Yi Yun’un parlak gülümsemesini gördüklerinde onu yumruklamak istediler, ama ne yazık ki...onu yenemezlerdi.


“Boyutlar arası yüzüğü de unutma…”


Yi Yun, Dört Belalı Lord’dan Şişman’ın yüzüğünü vermediğini görünce onu da vermesi gerektiğini hatırlattı.


Şişman ağzını çarpıttı. Elindeki yeşil boyutlar arası yüzüğüne baktı ve elleri titreyerek onu çıkardı.


Bu yüzük, on ikinci doğum gününde ailesi tarafından verilmiş bir hediyeydi.


Tai Ah Kutsal Krallığı’nda on ikinci, on beşinci ve yirminci doğum günleri bir erkeğin en önemli doğum günleri sayılırdı ve bu günlere ayrıca önem verilirdi.


On iki yaş, bir çocuğun çocuksuluktan kurtulduğu yaştı ve aile büyükleri tarafından armağanlarla kutsanırdı. On beş yaş, bir çocuğun kızlarla ilişkiye girebileceği yaş sayılırdı. Yirmi yaş ise, yetişkin olmanın resmi şartı sayılırdı.


Şişman’ın bu yüzüğü on ikinci yaşında aldığı ve bu kutsama hediyesini vermekte zorlandığı açıktı.


Aşiretine geri döndüğünde büyükleri bunu öğrenirse onu azarlarlardı.


Ama Tai Ah Kutsal Şehri’nin işleyişi böyleydi.

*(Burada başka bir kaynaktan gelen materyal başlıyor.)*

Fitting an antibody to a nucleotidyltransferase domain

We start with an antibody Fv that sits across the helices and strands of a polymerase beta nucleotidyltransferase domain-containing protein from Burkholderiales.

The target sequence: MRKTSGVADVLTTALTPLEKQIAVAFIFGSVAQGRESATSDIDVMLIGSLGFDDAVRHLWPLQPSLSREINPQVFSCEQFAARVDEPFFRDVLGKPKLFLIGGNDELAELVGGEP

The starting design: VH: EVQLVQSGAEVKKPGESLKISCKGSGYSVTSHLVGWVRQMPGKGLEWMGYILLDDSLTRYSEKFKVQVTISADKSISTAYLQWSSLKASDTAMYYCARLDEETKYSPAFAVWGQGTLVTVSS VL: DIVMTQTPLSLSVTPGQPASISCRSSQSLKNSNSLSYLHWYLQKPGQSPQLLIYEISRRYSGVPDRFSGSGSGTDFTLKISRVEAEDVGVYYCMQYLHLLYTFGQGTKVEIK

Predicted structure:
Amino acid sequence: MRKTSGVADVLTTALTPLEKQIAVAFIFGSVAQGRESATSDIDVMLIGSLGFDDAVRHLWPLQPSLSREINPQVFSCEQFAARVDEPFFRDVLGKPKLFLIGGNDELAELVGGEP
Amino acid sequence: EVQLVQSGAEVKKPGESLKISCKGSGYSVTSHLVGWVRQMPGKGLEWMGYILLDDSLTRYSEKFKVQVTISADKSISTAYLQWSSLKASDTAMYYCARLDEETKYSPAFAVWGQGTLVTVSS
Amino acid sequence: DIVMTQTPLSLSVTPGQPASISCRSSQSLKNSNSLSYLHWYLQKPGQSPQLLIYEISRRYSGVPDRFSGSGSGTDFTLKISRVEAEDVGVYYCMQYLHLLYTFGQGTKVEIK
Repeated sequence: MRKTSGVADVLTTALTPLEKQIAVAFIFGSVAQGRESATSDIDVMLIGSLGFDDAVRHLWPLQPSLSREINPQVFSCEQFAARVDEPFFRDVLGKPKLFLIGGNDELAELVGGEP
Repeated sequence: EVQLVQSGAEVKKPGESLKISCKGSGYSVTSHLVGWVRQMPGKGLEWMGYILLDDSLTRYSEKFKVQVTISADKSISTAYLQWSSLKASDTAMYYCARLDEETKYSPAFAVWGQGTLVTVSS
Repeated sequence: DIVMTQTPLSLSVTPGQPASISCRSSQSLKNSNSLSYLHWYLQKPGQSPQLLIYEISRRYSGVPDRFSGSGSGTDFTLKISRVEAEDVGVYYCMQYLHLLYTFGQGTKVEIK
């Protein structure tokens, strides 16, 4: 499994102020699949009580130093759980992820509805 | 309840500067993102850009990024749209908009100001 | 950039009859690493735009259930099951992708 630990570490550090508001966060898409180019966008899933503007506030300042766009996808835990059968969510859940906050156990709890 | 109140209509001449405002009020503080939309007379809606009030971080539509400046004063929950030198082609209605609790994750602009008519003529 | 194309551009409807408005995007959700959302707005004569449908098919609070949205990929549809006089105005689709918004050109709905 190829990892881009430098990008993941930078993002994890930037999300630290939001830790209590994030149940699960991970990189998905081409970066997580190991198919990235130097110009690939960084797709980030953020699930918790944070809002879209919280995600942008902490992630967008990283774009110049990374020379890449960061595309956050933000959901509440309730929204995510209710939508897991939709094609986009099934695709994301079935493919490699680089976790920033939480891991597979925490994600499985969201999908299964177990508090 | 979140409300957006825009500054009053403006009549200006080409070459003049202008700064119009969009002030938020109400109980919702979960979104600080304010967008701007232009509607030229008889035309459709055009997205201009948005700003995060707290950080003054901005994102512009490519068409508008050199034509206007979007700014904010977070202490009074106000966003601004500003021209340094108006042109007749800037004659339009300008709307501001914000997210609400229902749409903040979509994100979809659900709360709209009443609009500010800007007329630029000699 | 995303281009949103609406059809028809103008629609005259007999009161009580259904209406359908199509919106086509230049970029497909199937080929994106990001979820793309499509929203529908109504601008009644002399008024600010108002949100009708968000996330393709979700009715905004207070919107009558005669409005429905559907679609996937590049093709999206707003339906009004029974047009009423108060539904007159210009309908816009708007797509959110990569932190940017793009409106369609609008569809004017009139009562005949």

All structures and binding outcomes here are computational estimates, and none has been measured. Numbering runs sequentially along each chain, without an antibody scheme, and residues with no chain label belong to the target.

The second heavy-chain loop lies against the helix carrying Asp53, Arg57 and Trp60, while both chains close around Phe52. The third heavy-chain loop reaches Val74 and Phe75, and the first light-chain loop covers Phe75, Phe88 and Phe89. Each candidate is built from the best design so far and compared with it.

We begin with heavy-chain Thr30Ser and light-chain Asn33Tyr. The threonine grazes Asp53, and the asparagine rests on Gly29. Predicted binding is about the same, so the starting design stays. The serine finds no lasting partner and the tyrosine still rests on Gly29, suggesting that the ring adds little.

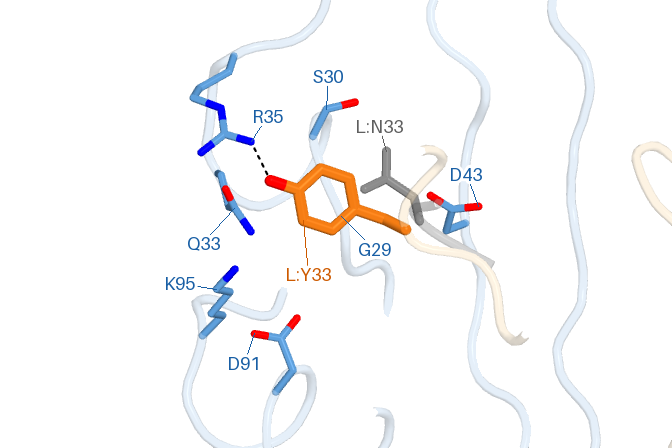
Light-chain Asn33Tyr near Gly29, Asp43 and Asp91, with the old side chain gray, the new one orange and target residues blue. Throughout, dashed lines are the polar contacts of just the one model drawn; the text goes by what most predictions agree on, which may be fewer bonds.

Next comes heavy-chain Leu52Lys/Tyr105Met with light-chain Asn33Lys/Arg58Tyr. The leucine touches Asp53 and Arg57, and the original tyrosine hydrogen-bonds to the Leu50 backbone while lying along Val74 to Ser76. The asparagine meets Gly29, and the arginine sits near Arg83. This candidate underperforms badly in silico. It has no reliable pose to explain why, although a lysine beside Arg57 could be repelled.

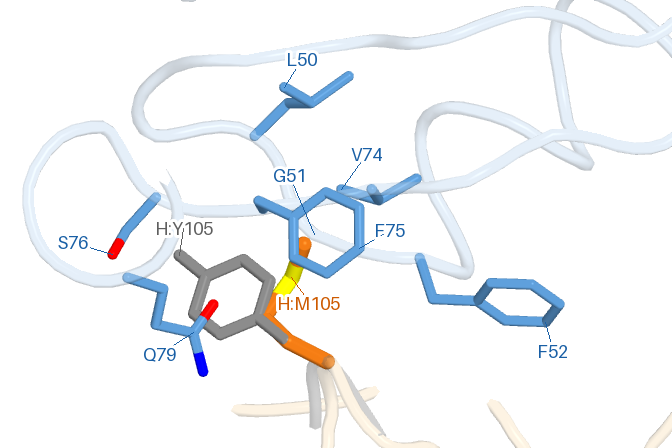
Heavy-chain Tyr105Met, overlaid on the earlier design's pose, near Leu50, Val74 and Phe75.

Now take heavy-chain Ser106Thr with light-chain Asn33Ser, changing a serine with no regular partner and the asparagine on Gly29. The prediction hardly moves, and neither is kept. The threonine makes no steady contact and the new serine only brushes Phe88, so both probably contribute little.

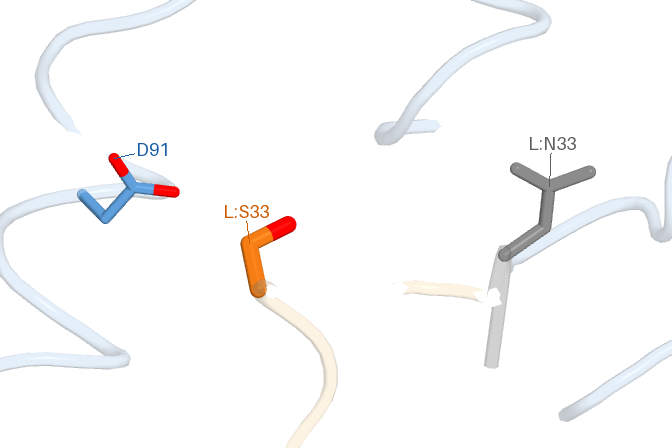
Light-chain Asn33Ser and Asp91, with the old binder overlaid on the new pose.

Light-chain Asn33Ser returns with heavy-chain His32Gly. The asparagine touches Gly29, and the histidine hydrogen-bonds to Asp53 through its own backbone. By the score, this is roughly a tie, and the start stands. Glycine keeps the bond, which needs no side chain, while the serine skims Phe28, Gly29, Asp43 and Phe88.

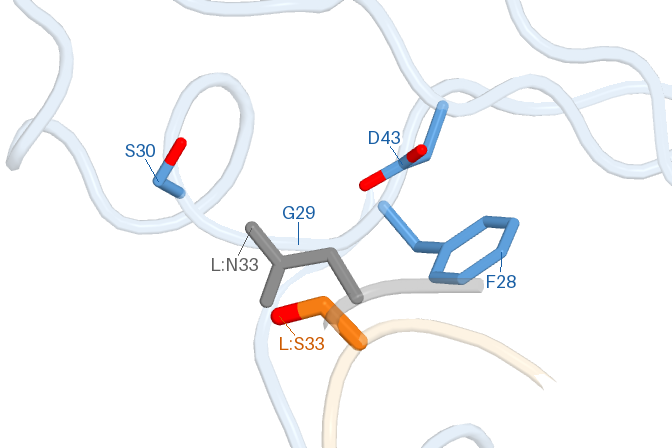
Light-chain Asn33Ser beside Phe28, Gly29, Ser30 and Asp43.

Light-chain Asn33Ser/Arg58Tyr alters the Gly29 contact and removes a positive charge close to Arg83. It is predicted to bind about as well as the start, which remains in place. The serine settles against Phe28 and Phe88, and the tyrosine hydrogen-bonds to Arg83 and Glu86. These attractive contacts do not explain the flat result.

Kurallara göre, kişi yenilgisinin bedelini ödemek zorundaydı.


“Dört...Dört yüzüğü birden mi takacaksın?”


Dört Belalı Lord’dan Cılız huysuz bir şekilde sordu.

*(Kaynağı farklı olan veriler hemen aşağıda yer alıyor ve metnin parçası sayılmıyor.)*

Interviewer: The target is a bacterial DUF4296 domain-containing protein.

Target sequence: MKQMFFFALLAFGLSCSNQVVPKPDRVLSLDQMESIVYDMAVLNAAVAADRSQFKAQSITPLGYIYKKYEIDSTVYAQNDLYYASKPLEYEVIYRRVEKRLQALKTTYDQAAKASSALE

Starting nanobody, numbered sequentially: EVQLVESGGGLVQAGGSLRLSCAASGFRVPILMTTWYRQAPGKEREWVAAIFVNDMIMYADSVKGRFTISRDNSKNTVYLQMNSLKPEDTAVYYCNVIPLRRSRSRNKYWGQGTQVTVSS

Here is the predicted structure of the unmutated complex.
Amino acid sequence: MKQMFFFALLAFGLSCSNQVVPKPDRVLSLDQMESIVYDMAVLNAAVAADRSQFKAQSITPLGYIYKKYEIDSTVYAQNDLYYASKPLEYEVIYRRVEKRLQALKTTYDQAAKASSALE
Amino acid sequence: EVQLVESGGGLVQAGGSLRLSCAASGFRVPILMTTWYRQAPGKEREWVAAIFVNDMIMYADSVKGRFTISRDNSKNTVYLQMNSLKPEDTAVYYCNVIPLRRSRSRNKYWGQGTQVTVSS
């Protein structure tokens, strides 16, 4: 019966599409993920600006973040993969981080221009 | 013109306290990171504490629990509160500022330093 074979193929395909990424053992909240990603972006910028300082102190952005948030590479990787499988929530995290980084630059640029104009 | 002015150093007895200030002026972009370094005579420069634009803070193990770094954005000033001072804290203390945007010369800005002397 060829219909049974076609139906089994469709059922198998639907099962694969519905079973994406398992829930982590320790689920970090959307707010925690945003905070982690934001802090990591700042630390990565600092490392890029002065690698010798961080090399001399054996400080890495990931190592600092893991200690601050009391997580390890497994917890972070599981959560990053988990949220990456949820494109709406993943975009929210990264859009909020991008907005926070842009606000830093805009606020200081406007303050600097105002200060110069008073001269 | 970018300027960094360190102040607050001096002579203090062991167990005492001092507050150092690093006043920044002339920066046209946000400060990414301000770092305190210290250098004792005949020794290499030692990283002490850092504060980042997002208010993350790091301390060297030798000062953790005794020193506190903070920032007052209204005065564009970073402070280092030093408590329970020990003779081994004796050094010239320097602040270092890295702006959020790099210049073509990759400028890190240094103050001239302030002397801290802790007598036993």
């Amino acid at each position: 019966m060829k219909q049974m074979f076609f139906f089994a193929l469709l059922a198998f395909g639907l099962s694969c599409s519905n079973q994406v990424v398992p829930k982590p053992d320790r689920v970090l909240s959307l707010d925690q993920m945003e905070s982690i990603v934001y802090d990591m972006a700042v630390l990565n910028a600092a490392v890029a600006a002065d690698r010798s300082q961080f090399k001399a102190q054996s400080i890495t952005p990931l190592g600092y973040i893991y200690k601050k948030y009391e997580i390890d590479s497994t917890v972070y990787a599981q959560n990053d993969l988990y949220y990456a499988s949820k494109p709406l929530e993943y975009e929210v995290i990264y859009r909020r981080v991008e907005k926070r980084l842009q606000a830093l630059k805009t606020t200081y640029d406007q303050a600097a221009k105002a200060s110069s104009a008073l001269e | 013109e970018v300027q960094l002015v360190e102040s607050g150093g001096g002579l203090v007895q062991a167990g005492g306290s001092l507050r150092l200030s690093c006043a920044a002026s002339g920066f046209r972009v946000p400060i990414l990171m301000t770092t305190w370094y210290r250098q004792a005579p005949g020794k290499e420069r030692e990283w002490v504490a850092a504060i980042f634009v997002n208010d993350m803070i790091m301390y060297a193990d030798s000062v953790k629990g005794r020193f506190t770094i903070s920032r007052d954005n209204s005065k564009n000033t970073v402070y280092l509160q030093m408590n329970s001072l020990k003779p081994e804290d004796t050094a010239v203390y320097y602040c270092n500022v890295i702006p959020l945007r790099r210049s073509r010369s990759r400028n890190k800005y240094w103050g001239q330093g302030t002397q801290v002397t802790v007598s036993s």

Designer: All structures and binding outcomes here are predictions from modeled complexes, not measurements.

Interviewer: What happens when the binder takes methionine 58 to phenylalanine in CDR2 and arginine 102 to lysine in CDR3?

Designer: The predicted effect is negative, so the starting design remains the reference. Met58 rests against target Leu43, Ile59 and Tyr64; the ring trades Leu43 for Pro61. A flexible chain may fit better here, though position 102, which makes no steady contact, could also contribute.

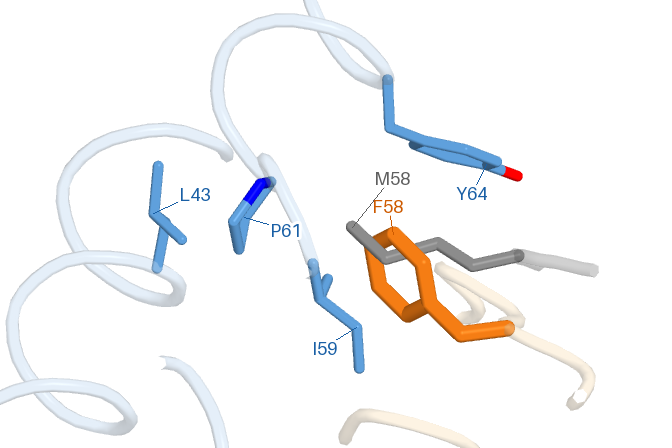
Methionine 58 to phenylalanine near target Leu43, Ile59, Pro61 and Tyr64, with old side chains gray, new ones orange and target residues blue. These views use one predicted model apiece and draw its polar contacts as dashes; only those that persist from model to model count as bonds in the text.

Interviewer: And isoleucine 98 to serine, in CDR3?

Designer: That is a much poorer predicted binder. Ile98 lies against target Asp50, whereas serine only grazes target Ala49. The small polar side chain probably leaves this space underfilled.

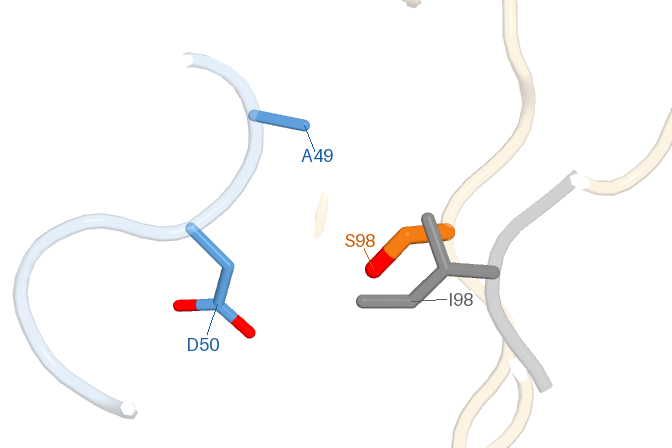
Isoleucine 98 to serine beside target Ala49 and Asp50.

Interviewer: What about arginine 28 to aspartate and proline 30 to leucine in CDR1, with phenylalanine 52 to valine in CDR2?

“Elbette, hepsini birden takabilirim. Kim yapamayacağımı söylüyor? Bir elime sekiz tane bile takabilirim. İki parmağa dört yüzük takmakta ne var?”


Bunları söyledikten sonra sol elinin orta ve yüzük parmağını kaldırarak ikisine de ikişer tane yüzük geçirdi. Ve gülümsemeye başladı.

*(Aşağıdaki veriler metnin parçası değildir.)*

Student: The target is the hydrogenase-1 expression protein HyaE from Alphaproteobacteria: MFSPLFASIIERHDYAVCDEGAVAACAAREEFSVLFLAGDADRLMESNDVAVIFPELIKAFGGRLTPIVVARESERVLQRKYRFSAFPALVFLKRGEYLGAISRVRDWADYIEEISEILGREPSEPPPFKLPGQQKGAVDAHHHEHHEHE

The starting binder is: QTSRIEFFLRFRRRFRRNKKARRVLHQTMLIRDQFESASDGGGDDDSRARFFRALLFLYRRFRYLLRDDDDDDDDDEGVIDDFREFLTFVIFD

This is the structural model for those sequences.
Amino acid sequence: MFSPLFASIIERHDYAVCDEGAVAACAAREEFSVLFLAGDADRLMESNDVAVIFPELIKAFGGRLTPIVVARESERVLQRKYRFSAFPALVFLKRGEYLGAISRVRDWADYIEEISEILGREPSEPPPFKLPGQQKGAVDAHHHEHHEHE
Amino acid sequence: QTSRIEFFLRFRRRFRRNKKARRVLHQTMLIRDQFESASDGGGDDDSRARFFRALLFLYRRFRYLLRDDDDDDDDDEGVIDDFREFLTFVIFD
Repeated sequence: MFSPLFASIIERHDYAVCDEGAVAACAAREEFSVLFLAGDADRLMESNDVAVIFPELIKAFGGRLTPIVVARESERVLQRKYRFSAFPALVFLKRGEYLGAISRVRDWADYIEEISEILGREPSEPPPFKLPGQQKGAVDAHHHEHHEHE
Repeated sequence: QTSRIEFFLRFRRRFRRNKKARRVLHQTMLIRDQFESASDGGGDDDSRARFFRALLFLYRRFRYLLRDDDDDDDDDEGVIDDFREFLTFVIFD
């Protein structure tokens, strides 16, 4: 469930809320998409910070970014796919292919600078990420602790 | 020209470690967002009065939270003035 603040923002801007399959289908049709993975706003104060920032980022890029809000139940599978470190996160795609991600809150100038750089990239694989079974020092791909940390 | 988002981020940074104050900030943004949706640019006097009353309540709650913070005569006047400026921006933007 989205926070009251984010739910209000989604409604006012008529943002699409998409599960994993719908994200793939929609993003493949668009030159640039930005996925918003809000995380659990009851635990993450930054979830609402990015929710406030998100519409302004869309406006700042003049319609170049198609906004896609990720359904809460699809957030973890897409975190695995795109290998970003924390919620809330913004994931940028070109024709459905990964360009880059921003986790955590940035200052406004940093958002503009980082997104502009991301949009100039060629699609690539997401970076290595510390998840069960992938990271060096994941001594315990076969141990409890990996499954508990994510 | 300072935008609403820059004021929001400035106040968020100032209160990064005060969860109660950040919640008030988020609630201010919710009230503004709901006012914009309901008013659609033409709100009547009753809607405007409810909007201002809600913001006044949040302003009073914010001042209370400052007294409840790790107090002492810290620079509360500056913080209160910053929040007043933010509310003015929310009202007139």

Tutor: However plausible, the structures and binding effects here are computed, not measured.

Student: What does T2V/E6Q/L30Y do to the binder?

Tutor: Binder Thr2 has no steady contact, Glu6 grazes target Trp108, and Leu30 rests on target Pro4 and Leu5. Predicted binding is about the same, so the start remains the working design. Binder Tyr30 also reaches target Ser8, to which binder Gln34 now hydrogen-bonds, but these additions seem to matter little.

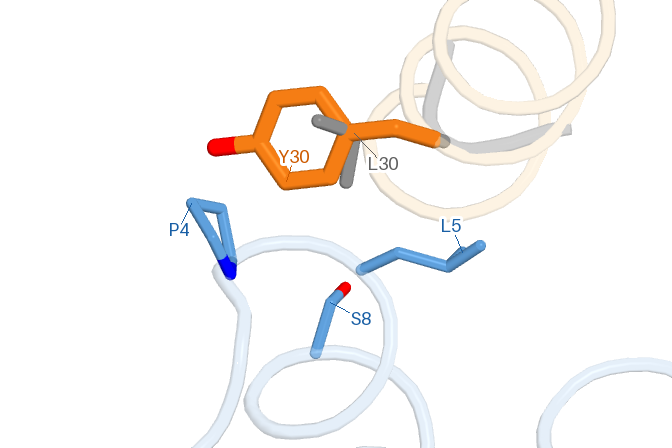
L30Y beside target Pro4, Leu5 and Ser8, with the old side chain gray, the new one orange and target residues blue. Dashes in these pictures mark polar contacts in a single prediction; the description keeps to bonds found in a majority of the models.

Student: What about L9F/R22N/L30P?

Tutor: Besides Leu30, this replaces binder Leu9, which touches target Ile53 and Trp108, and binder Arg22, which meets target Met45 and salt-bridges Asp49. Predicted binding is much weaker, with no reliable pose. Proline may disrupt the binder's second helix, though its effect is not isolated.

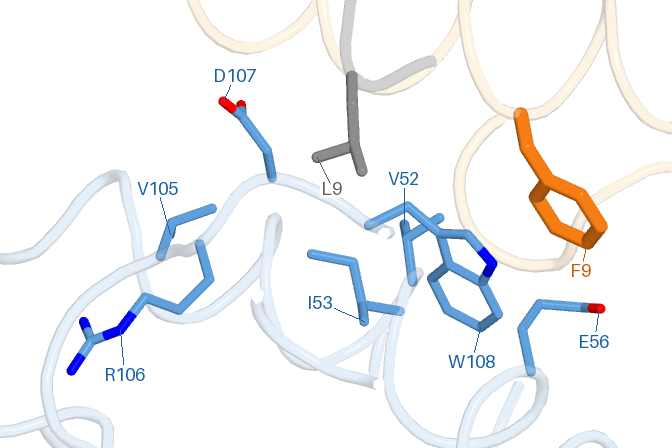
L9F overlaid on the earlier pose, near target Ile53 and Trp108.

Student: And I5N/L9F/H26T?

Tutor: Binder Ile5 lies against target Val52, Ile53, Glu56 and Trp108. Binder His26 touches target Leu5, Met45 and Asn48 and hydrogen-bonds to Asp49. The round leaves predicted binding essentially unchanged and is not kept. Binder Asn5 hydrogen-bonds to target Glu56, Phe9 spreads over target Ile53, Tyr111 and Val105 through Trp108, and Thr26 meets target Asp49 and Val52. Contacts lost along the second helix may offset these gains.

Nihayet boyutlar arası yüzüklere sahip olmuştu. Metruk hayvan avlamak için kutsal yabana gittiğinde rahat edecekti.


#60 bitki dağına ise, tekrar gitmeyeceğini düşünüyordu.


Yi Yun’un iki parmağına dört yüzük geçirdiğini gören Cılız yutkunup sessizce ona baktı.


Yi Yun, sayelerinde zengin olmuştu. Birçok kişi Yi Yun’un arkasından kıskançlıkla bakıyordu.


Zhou Kui, Song Zijun ve Keltoş Qin’in birliğindeki diğerleri dillerini yutmuş gibiydiler. Yi Yun’un bir günlük kazancı onların bir yıllık kazancından fazlaydı.


Ve Yi Yun hakkındaki endişelerinin yersizliğinin farkına varmışlardı.


“Ah! Böyle olacağını daha önce bilseydim daha fazla bahse girerdim! Yi Yun’un on raunddan fazla dayanacağına sadece elli ejder runu yatırdım…”


Zhou Kui pişmandı. Elli ejder runu küçük bir miktar değildi ve bahse girerken, on round çok olduğu için epey endişelenmişti.


Ama Yi Yun kılıcını bile kullanmadan on round kazanmıştı. Yazık olmuştu. Daha önce böyle olacağını bilseydi, bahse tüm mal varlığını yatırırdı!



Gece, Tai Ah Kutsal Şehri’nin yüksek kalite konutları arasında ferah ve aydınlık bir evde...


Bir kukla hayvan, tozları silerek yerde yuvarlanıyordu.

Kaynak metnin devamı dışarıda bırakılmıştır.